Una curiosa estrella muerta presenta uno de los campos magnéticos más intensos del universo

Una curiosa estrella muerta presenta uno de los campos magnéticos más intensos del universo
Gracias al telescopio espacial XMM-Newton, de la ESA, un equipo de científicos ha descubierto que una curiosa estrella muerta presenta uno de los campos magnéticos más intensos del universo, a pesar de que todos los indicios parecían indicar que su magnetismo era inusualmente débil.

Este objeto, conocido como SGC 0418+5729 (o SGR 0418, de forma abreviada), es un magnetar, un tipo de estrella de neutrones.

Una estrella de neutrones es el núcleo muerto de una estrella masiva que terminó colapsando sobre sí misma tras agotar todo su combustible y explotar como supernova. Son objetos extraordinariamente densos, acumulando una masa mayor que la de nuestro Sol en una esfera de apenas 20 kilómetros de diámetro– el tamaño de una ciudad.

Un pequeño porcentaje de las estrellas de neutrones se transforman en magnetares, objetos con un intenso campo magnético. Como referencia, pueden presentar un magnetismo miles de millones o billones de veces más intenso que el generado por las máquinas de resonancia magnética de los hospitales. Estos campos magnéticos provocan que los magnetares emitan de forma esporádica potentes explosiones de radiación de alta energía.

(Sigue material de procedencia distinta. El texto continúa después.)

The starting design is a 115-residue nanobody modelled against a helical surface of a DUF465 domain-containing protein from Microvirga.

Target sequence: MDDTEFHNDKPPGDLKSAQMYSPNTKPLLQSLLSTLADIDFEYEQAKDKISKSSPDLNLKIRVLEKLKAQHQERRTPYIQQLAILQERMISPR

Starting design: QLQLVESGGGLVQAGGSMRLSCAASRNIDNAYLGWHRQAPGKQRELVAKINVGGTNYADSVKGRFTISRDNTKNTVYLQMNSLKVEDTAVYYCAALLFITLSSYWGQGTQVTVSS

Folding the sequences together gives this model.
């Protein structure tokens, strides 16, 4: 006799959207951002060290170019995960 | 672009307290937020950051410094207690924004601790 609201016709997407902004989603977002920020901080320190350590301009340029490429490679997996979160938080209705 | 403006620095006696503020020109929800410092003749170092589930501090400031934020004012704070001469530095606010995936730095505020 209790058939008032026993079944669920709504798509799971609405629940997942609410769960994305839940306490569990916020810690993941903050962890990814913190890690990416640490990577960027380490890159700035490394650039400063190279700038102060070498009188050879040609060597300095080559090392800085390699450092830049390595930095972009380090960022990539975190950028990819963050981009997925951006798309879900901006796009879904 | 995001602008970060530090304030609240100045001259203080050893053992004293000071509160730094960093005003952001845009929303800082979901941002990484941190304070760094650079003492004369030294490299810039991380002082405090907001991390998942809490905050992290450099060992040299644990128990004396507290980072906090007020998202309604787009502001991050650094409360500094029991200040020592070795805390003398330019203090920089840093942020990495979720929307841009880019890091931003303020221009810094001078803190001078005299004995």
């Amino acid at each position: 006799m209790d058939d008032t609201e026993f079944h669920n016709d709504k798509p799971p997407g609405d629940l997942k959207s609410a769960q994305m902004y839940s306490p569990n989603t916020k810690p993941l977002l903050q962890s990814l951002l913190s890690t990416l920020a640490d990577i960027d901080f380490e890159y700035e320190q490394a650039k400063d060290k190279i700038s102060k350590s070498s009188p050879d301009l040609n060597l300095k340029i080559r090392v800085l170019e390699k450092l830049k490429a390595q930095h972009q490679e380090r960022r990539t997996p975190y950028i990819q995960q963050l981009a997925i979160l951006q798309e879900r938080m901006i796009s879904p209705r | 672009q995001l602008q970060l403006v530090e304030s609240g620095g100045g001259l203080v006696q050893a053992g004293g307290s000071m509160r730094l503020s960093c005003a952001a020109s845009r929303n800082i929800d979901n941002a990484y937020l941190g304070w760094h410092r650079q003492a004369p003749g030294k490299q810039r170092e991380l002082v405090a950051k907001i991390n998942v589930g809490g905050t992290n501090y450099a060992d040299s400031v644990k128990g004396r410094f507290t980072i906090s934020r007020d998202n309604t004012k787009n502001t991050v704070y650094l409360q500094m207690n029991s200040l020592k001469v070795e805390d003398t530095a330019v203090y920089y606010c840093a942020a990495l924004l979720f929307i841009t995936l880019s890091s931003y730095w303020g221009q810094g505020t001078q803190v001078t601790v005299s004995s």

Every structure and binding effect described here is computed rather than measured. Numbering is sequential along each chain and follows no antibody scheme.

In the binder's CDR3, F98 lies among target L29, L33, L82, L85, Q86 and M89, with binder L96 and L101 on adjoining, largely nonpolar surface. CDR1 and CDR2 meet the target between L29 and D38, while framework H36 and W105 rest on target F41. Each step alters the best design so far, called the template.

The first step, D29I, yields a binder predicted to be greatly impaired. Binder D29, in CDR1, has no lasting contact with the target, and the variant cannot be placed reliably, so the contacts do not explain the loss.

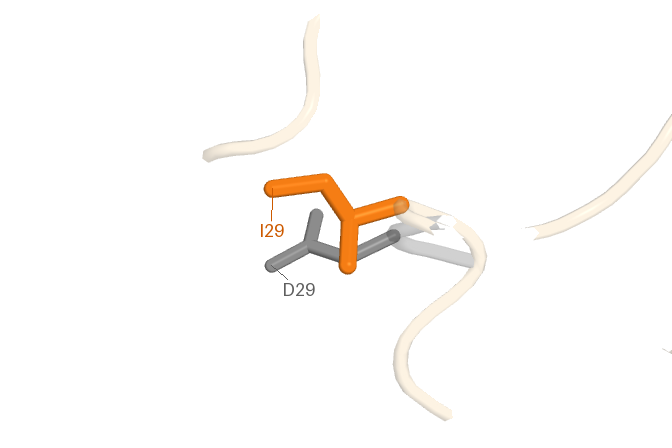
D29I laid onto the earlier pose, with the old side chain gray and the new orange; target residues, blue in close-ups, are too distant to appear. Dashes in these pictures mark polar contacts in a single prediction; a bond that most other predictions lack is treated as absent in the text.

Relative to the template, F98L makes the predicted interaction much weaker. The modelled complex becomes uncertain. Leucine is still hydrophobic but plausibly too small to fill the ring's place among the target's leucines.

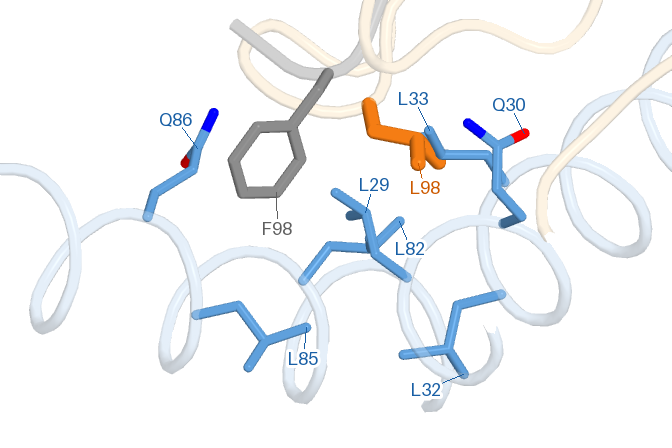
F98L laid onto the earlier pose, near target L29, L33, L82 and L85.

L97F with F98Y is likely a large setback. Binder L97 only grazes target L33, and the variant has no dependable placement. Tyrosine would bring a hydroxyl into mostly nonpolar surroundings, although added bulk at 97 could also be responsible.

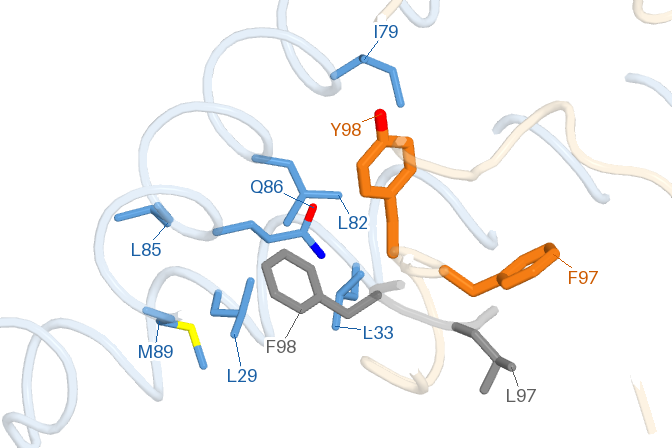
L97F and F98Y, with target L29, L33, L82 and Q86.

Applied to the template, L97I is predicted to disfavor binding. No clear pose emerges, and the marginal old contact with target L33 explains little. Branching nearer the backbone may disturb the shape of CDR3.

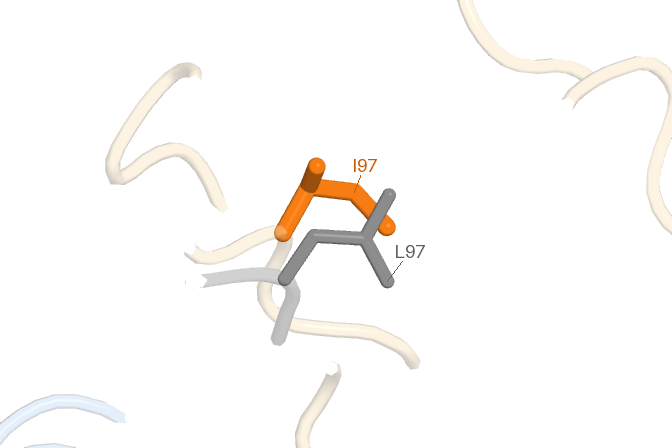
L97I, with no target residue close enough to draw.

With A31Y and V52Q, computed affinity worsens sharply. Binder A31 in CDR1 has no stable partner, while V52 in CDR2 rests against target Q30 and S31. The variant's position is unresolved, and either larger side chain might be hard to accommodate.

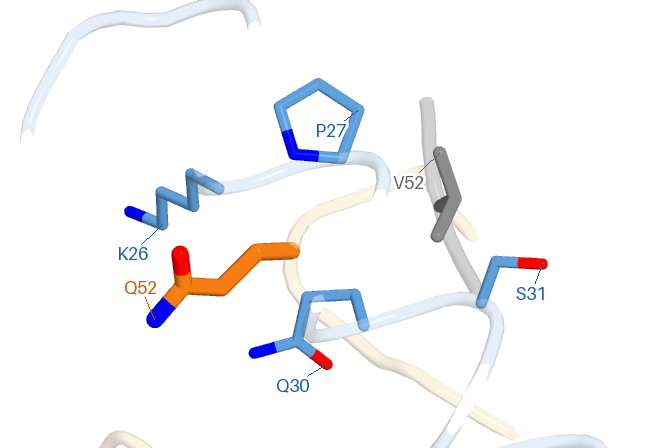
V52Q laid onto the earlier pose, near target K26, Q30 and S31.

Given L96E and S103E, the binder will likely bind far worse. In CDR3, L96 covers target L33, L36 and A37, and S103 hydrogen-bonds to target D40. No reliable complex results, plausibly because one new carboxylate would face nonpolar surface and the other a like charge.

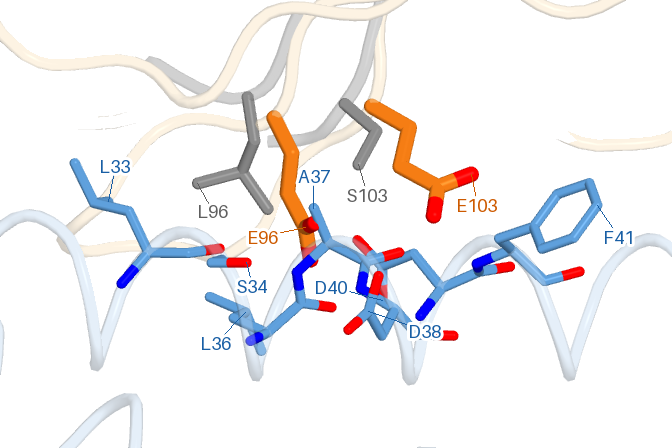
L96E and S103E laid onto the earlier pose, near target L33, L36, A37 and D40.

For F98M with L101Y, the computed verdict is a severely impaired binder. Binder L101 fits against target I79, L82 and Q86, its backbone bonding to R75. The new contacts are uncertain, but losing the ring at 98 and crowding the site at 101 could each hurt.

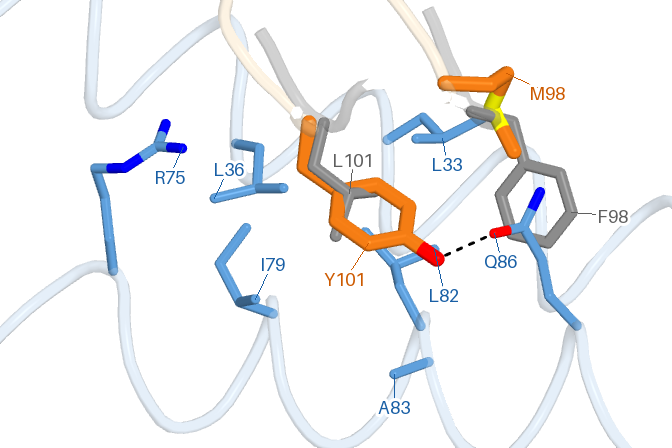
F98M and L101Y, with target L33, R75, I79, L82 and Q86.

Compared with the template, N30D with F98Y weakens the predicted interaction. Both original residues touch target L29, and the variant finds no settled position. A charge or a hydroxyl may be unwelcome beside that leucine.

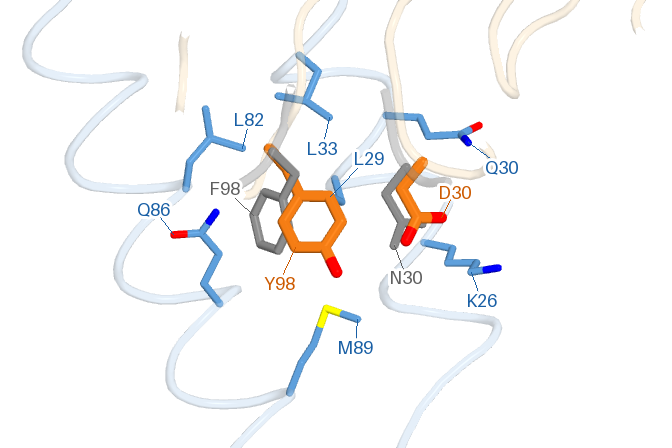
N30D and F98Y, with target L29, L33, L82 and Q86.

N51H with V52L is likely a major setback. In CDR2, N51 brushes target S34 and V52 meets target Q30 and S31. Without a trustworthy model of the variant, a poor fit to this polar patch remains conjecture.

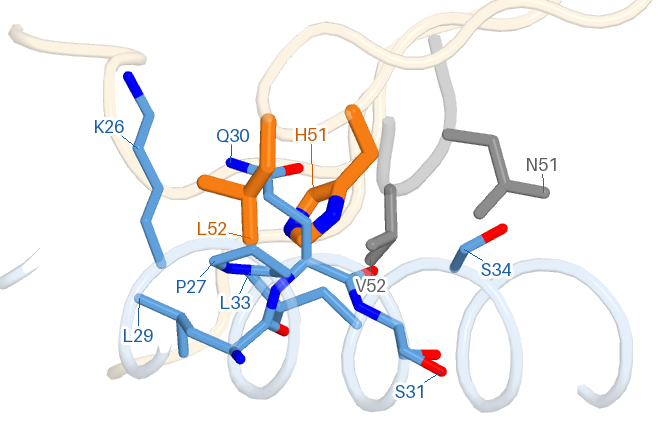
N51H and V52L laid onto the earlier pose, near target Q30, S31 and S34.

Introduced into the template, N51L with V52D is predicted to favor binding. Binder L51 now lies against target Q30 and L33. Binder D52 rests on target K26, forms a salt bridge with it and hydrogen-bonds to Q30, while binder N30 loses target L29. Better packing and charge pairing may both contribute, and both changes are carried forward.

SGR 0418 se encuentra en nuestra galaxia, a unos 6.500 años luz de la Tierra. Fue detectado por primera vez en junio de 2009 por los telescopios espaciales Fermi (NASA) y Koronas-Photon (Roscosmos), cuando se iluminó de repente en las bandas de los rayos X y de los rayos gamma. Desde ese momento se ha estado estudiando con toda una flota de observatorios, entre los que se encuentra el telescopio espacial XMM-Newton de la ESA.

"Hasta hace poco, todo parecía indicar que este magnetar tenía uno de los campos magnéticos más débiles jamás registrados, de apenas 6 x 1012 Gauss, unas 100 veces menos intenso que el de un magnetar típico”, explica Andrea Tiengo, del Instituto Universitario de Estudios Superiores de Pavía, Italia, autor principal del artículo que presenta estos resultados en Nature.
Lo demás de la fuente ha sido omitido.